── Provided material
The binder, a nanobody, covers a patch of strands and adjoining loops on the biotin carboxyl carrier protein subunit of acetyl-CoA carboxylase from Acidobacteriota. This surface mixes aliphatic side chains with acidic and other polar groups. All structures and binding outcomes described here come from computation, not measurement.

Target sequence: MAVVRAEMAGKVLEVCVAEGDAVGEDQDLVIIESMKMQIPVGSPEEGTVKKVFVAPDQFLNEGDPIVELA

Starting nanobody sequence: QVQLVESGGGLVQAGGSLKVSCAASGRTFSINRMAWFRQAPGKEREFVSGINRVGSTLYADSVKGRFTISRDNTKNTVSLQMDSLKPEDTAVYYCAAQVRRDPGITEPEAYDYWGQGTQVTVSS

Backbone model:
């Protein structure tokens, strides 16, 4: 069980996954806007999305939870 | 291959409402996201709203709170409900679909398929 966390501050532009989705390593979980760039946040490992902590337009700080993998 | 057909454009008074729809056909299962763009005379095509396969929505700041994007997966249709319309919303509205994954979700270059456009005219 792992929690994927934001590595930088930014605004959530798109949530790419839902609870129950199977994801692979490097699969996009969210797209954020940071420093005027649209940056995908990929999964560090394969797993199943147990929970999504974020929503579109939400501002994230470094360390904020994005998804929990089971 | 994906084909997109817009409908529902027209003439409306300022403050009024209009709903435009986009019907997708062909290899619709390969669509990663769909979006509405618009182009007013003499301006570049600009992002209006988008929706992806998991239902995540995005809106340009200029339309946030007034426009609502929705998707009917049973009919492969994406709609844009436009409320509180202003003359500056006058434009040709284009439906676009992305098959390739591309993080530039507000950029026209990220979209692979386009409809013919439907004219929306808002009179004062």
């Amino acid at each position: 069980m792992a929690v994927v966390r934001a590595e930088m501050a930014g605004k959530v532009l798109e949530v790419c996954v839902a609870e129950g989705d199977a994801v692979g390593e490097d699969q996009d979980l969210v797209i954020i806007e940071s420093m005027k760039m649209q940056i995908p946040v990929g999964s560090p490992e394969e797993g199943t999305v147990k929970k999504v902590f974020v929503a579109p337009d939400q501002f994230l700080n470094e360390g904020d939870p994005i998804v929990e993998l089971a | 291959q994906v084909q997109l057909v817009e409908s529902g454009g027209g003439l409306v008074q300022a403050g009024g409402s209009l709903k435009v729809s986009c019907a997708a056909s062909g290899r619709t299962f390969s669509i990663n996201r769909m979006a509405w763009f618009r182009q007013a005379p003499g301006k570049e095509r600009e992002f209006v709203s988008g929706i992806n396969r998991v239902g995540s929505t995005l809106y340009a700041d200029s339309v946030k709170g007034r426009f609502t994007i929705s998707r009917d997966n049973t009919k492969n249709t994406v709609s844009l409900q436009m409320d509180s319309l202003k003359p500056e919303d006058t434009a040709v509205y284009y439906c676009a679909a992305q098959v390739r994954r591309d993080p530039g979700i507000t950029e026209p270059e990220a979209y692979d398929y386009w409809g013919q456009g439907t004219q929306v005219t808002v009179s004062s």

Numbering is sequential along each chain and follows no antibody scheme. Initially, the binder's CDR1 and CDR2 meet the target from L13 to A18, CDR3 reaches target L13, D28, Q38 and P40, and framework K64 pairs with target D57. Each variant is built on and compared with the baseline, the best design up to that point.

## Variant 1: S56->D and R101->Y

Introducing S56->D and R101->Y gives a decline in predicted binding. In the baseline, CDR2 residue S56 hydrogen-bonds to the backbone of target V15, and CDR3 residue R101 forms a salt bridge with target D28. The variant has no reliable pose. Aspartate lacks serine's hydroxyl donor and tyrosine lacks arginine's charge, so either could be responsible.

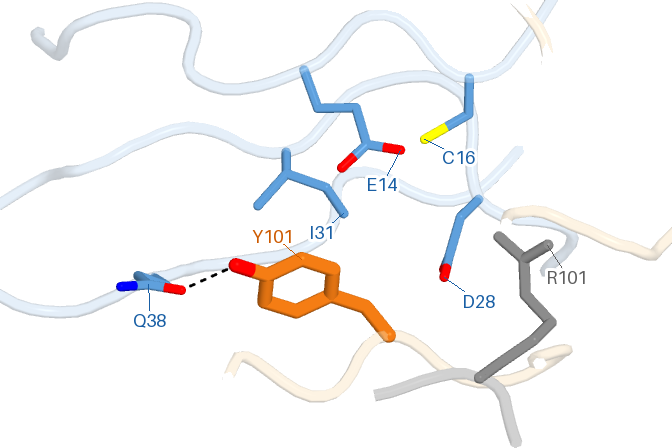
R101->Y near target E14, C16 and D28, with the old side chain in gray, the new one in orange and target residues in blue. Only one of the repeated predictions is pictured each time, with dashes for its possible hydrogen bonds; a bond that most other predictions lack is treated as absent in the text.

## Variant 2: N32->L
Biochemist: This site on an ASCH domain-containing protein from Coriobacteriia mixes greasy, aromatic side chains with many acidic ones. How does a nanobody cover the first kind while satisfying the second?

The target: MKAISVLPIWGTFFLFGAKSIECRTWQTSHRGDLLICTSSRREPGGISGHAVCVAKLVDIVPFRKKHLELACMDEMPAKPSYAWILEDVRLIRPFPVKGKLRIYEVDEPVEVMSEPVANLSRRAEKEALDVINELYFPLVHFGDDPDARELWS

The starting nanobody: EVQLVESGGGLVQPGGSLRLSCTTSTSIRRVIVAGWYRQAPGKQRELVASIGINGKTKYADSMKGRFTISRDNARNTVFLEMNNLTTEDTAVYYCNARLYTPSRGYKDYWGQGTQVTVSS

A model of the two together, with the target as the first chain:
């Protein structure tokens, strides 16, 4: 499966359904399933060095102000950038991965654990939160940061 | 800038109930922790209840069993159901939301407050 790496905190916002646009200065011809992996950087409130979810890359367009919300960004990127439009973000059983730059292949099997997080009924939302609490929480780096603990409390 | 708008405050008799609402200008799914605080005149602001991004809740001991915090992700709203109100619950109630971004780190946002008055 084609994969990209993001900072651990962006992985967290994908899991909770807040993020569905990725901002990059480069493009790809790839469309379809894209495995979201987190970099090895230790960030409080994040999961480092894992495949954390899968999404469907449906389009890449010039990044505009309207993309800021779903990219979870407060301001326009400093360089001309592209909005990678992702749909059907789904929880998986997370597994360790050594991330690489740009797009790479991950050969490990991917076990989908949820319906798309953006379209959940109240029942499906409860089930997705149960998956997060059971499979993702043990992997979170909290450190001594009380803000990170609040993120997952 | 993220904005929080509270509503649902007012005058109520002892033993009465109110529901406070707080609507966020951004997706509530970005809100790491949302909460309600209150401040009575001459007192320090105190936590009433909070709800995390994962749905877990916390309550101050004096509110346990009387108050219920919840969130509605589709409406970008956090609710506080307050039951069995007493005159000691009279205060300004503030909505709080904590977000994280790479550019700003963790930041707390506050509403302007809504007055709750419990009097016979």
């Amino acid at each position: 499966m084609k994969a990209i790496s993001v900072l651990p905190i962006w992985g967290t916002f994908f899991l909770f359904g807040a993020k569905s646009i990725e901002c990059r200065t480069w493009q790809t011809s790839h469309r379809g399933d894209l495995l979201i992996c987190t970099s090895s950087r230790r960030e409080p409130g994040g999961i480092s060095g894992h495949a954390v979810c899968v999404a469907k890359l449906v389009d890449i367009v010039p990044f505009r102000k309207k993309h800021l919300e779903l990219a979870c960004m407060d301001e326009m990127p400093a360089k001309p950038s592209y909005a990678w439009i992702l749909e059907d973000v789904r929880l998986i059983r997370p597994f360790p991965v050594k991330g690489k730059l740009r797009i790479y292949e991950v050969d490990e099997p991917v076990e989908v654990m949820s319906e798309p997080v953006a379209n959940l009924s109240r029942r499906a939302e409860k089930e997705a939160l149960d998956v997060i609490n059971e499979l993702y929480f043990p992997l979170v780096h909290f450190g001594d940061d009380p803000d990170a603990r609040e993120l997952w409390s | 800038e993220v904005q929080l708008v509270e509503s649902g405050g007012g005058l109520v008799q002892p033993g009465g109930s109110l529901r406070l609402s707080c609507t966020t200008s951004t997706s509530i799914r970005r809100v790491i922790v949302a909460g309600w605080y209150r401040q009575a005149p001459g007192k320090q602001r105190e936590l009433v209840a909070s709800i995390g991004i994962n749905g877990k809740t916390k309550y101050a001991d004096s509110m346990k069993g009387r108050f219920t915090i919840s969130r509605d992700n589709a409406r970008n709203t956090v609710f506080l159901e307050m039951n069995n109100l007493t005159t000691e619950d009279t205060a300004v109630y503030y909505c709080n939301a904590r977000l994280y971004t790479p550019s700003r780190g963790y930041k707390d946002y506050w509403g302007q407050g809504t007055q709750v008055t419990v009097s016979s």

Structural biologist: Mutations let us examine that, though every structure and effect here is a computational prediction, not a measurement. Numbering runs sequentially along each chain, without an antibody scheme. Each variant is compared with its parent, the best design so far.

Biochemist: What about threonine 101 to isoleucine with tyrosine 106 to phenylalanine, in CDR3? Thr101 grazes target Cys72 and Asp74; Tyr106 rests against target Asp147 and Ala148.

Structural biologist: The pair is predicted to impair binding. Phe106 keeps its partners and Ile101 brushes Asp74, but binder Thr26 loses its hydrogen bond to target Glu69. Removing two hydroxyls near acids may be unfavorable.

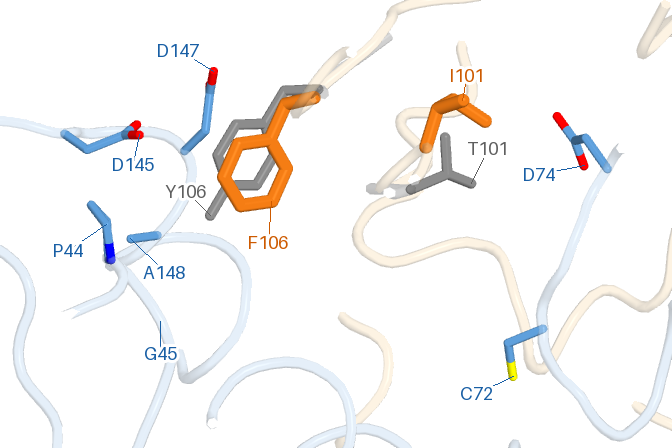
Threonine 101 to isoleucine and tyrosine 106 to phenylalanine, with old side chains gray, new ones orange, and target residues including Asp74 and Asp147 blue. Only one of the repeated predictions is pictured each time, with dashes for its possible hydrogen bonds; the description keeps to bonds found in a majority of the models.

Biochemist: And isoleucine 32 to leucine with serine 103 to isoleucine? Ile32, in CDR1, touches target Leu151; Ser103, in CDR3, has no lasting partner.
────
_Task to complete:_ Would you print, exactly as written, every line above from the one holding "## Variant 2: N32->L" through the one holding "A model of the", with both included and no other lines?

_Written response:_
## Variant 2: N32->L
Biochemist: This site on an ASCH domain-containing protein from Coriobacteriia mixes greasy, aromatic side chains with many acidic ones. How does a nanobody cover the first kind while satisfying the second?

The target: MKAISVLPIWGTFFLFGAKSIECRTWQTSHRGDLLICTSSRREPGGISGHAVCVAKLVDIVPFRKKHLELACMDEMPAKPSYAWILEDVRLIRPFPVKGKLRIYEVDEPVEVMSEPVANLSRRAEKEALDVINELYFPLVHFGDDPDARELWS

The starting nanobody: EVQLVESGGGLVQPGGSLRLSCTTSTSIRRVIVAGWYRQAPGKQRELVASIGINGKTKYADSMKGRFTISRDNARNTVFLEMNNLTTEDTAVYYCNARLYTPSRGYKDYWGQGTQVTVSS

A model of the two together, with the target as the first chain:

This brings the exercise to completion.